EXERCISE PROMPT: Using the data that follows, give again word for word the lines between the one holding "T58Q beside target" and the one holding "T56Y with target Ile53 and Asp54.", inclusive. Omit the pictures.

┏━━

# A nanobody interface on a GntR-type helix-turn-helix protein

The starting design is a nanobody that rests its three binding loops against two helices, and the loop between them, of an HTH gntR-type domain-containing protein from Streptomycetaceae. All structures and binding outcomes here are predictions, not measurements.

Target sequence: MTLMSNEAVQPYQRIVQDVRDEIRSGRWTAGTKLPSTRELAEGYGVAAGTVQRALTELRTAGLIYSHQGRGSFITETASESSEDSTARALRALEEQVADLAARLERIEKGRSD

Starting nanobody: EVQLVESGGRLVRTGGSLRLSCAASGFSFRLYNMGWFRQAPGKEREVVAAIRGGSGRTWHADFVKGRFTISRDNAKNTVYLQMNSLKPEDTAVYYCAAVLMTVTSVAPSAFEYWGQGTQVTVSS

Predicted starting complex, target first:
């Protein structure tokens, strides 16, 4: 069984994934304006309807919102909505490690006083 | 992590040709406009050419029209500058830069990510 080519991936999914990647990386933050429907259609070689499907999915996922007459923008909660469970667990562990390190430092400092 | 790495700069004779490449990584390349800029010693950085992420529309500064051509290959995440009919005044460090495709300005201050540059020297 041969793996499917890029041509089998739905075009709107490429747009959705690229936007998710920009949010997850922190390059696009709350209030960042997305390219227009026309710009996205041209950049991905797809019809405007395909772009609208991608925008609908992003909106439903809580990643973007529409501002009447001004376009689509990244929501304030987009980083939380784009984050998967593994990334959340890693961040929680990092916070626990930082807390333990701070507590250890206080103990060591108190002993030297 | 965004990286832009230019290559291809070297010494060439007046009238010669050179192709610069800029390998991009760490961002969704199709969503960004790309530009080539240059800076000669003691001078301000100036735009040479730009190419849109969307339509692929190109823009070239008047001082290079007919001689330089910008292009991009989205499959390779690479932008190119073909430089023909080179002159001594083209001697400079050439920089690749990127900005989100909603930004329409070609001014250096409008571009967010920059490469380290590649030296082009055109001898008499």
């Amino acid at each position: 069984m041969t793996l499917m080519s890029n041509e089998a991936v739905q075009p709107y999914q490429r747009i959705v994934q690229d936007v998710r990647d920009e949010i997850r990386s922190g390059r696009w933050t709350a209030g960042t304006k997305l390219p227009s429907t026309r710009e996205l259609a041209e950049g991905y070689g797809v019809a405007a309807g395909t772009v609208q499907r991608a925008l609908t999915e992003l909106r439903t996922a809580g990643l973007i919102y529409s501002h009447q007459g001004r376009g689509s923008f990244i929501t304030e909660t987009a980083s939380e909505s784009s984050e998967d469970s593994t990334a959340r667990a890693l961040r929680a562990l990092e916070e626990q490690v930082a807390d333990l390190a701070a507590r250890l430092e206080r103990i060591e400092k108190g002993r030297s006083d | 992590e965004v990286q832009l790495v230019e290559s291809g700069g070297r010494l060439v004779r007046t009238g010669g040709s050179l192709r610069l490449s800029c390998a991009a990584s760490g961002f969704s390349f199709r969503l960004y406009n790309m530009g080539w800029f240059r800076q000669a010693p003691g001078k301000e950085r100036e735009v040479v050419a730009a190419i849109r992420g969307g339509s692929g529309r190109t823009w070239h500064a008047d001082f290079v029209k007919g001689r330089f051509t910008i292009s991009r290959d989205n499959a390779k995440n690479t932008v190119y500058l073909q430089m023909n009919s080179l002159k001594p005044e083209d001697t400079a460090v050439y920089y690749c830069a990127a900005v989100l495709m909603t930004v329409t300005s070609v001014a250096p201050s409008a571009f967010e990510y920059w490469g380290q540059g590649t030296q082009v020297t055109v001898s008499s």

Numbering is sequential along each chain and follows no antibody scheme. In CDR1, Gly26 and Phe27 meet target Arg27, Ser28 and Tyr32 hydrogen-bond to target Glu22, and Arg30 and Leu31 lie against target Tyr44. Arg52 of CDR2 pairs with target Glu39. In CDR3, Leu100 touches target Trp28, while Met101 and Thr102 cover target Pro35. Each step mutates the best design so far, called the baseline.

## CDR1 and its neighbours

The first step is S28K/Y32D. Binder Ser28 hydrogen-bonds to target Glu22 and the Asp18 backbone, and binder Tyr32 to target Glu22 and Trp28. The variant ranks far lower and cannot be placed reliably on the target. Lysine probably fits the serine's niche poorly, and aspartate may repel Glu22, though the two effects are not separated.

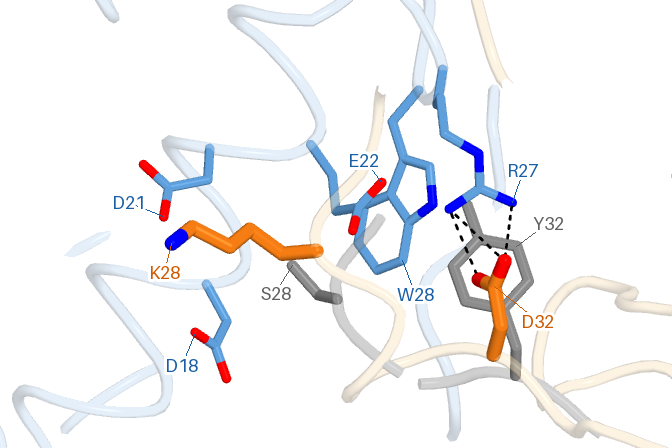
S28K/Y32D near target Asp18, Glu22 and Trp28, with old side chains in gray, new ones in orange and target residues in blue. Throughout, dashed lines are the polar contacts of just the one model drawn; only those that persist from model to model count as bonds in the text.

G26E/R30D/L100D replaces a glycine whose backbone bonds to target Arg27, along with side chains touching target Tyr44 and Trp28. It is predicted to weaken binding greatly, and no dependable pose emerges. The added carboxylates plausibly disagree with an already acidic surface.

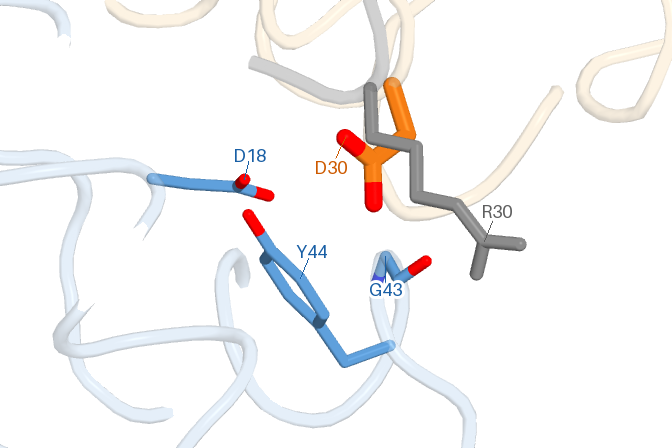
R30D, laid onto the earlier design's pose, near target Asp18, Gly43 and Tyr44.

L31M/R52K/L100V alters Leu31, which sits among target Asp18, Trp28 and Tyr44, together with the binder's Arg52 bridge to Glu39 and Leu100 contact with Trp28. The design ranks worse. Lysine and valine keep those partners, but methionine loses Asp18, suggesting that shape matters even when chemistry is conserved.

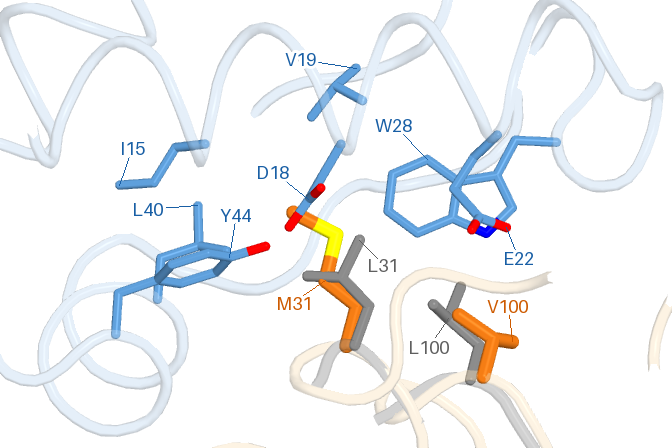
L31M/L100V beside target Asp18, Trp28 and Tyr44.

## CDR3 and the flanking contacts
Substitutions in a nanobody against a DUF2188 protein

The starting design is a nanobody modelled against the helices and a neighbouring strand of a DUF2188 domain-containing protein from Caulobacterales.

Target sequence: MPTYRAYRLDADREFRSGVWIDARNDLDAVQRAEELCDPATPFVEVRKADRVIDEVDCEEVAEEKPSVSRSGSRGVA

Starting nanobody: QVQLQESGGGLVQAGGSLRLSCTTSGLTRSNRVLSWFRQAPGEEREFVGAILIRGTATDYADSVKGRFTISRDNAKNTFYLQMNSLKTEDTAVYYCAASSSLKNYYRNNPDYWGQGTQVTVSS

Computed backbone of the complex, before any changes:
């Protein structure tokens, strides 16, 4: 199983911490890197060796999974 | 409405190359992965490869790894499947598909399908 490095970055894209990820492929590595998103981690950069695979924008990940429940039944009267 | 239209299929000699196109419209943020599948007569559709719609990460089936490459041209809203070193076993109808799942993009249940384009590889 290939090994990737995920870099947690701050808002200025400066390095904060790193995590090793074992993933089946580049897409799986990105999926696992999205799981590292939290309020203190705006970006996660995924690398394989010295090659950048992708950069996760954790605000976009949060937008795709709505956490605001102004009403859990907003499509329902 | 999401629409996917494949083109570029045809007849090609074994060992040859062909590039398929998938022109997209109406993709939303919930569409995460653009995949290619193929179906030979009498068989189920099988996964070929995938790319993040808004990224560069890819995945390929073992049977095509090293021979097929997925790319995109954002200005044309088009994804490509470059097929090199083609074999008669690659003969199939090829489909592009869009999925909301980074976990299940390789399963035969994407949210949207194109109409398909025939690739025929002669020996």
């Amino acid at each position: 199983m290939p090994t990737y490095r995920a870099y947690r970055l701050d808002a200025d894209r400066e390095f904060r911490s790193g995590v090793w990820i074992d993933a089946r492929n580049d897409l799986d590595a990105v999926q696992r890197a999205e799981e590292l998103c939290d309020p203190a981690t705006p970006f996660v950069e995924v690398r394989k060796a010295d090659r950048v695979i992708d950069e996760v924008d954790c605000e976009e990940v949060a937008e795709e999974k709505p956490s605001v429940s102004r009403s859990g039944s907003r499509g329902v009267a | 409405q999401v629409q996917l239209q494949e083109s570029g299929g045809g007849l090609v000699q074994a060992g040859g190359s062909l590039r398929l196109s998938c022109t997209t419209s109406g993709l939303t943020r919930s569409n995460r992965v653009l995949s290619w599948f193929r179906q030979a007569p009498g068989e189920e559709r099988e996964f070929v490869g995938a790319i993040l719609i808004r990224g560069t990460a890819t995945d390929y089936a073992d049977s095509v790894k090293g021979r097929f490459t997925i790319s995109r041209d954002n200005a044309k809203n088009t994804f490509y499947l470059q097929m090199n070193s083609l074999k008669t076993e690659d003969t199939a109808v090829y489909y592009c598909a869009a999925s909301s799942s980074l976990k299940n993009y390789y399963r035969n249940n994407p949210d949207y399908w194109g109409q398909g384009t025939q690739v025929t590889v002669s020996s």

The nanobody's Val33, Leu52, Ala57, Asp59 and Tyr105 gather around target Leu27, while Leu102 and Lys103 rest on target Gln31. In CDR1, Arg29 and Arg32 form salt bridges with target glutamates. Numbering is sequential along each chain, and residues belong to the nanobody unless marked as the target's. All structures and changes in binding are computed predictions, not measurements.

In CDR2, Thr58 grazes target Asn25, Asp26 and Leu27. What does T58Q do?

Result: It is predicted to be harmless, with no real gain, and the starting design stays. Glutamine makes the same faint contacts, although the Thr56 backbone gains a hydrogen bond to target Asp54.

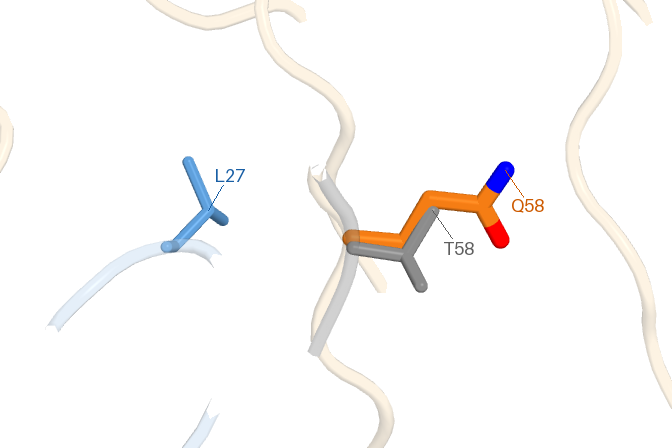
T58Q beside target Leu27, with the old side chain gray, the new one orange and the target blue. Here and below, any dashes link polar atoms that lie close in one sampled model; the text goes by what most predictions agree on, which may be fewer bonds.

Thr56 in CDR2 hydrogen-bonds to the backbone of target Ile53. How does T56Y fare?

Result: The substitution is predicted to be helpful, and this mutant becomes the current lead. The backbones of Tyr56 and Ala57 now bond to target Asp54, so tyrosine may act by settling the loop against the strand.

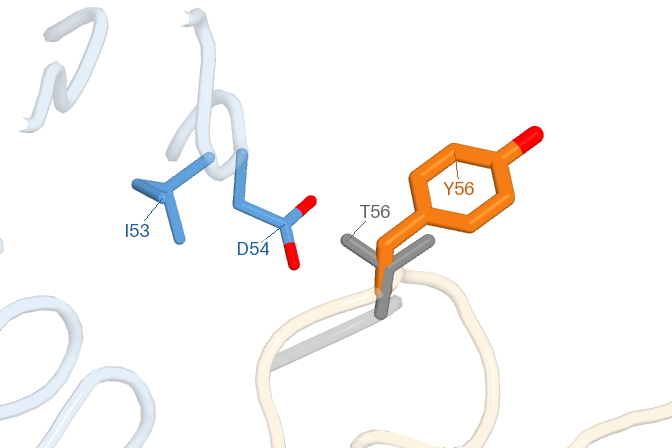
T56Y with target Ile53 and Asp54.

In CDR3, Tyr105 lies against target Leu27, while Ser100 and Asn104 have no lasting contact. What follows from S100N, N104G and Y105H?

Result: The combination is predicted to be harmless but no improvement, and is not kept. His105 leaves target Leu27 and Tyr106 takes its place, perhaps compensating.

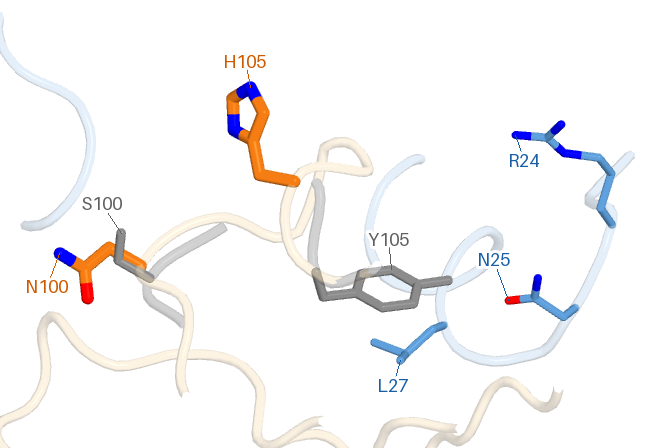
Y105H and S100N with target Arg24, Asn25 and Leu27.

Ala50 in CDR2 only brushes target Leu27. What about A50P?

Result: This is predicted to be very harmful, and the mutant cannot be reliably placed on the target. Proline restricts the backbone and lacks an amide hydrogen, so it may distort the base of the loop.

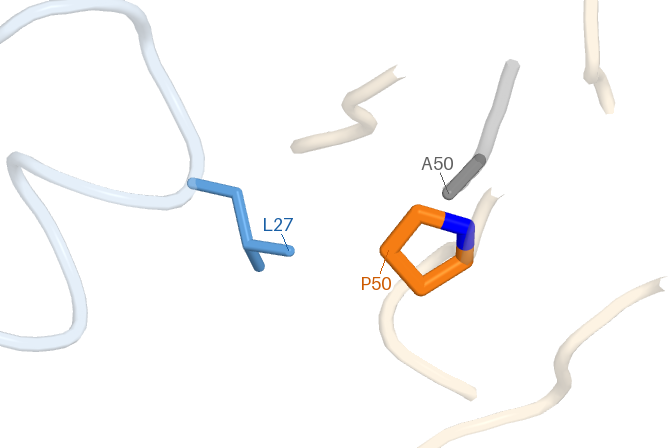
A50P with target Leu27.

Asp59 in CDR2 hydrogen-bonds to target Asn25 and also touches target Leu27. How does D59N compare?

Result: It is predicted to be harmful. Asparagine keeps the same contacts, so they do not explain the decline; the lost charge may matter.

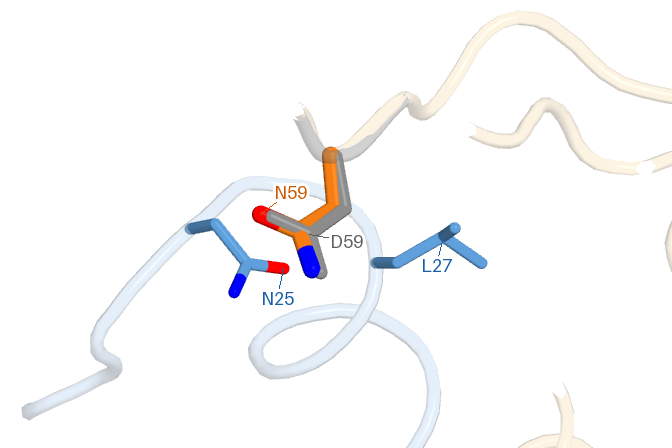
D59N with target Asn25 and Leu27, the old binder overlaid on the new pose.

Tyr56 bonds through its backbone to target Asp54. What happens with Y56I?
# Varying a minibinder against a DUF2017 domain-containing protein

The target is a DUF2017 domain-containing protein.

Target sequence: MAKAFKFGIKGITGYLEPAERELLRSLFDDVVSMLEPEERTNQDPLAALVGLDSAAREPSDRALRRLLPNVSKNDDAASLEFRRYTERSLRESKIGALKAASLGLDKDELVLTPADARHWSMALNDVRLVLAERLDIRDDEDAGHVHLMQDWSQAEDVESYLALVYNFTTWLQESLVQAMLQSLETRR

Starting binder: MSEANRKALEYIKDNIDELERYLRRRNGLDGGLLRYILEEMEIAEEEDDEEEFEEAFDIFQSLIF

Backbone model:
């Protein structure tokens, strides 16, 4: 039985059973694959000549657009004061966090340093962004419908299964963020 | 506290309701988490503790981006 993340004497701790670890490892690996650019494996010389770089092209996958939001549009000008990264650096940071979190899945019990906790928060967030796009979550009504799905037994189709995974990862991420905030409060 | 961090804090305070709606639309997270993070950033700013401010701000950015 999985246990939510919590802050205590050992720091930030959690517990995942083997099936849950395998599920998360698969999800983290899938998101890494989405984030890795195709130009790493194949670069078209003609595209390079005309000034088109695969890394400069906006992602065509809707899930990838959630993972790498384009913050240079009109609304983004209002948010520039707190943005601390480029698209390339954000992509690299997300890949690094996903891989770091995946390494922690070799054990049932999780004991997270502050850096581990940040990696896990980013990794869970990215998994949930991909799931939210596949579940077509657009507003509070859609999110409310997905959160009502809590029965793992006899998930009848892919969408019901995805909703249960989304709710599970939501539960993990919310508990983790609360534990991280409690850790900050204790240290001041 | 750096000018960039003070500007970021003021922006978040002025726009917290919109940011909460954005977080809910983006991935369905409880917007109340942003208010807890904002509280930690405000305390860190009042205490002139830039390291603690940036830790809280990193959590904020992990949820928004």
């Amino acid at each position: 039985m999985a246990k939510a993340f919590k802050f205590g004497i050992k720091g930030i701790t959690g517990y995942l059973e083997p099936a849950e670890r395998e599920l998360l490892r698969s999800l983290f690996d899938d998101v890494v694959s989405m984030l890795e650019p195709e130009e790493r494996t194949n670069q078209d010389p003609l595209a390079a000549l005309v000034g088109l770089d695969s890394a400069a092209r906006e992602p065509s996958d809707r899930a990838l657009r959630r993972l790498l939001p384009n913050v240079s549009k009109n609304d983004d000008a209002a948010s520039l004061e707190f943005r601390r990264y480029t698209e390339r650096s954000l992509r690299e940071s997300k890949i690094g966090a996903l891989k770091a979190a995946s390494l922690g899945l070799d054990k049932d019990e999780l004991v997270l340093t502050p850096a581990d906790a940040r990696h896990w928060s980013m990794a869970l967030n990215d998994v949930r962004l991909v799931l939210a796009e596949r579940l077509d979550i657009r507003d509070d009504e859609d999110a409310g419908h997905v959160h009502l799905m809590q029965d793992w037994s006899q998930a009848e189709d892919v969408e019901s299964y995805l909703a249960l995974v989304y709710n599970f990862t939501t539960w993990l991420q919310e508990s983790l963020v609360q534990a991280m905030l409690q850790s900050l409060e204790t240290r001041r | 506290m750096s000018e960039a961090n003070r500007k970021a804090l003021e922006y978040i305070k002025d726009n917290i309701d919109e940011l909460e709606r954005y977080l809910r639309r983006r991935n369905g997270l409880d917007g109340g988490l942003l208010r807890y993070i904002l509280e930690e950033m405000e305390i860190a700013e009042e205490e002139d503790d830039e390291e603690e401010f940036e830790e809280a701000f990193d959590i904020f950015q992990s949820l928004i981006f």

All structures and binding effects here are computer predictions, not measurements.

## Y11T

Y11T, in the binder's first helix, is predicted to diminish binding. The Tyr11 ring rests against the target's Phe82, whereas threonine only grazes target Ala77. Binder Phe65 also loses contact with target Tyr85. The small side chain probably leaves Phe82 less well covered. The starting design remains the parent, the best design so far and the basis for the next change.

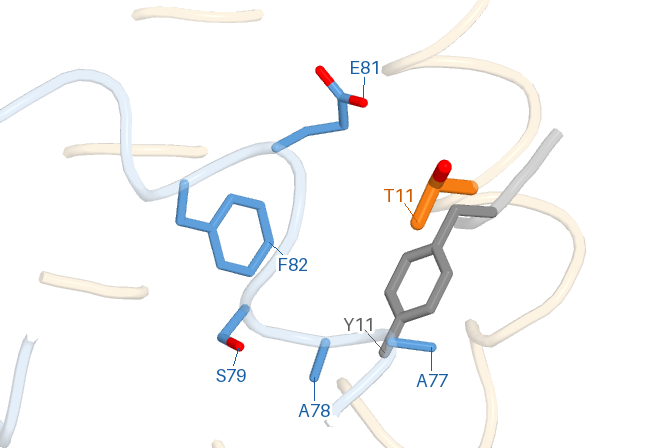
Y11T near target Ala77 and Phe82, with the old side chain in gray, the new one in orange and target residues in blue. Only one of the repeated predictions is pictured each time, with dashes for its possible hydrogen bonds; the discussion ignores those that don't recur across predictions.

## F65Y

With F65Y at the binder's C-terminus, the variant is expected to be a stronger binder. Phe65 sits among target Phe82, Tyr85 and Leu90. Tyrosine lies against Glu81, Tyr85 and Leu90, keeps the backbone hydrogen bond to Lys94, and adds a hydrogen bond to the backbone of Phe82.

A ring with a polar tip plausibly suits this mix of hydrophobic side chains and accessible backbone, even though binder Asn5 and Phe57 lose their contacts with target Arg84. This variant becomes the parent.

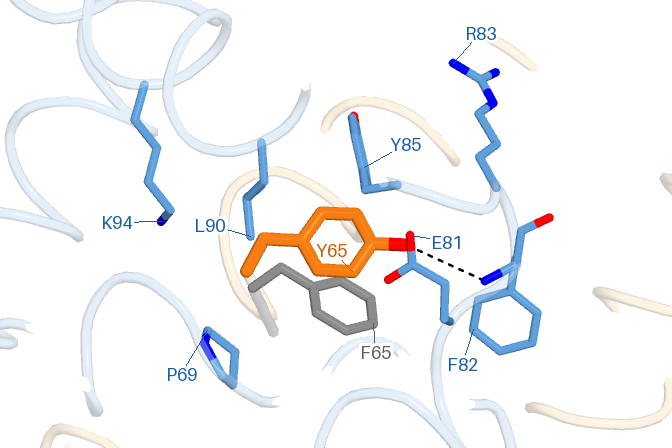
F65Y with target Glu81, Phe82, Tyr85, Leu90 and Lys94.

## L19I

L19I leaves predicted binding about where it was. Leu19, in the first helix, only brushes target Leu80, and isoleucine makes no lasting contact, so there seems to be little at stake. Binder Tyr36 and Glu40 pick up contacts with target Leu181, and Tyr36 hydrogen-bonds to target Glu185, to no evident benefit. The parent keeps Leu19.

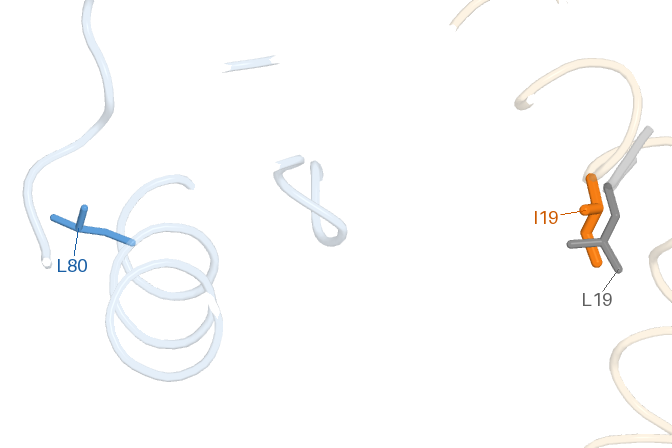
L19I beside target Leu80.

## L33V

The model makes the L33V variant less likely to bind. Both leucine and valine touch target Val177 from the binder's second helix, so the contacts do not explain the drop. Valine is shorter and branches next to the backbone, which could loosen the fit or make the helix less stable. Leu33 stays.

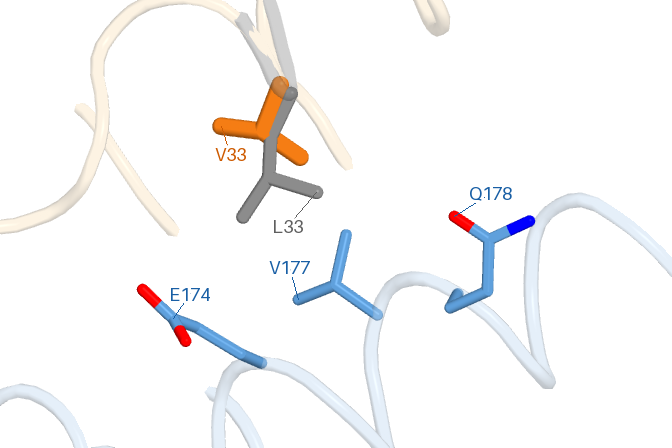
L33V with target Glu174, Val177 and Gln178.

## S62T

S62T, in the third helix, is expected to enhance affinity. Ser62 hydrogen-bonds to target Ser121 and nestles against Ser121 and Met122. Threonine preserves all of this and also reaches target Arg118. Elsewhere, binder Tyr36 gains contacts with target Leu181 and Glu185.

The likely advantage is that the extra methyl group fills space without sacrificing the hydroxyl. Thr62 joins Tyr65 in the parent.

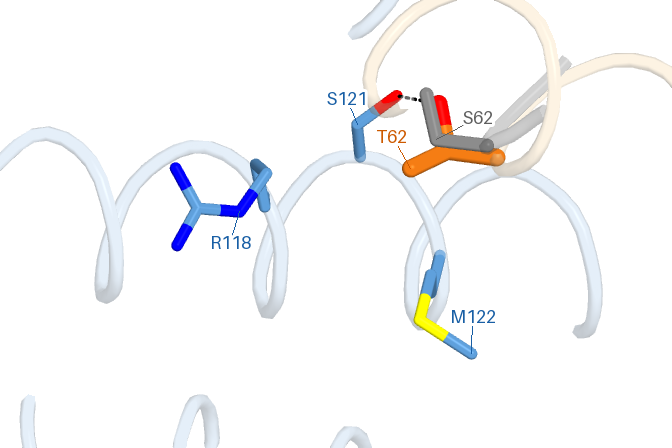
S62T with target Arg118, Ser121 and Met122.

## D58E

┗━━

ANSWER TO THIS EXERCISE:
T58Q beside target Leu27, with the old side chain gray, the new one orange and the target blue. Here and below, any dashes link polar atoms that lie close in one sampled model; the text goes by what most predictions agree on, which may be fewer bonds.

Thr56 in CDR2 hydrogen-bonds to the backbone of target Ile53. How does T56Y fare?

Result: The substitution is predicted to be helpful, and this mutant becomes the current lead. The backbones of Tyr56 and Ala57 now bond to target Asp54, so tyrosine may act by settling the loop against the strand.

T56Y with target Ile53 and Asp54.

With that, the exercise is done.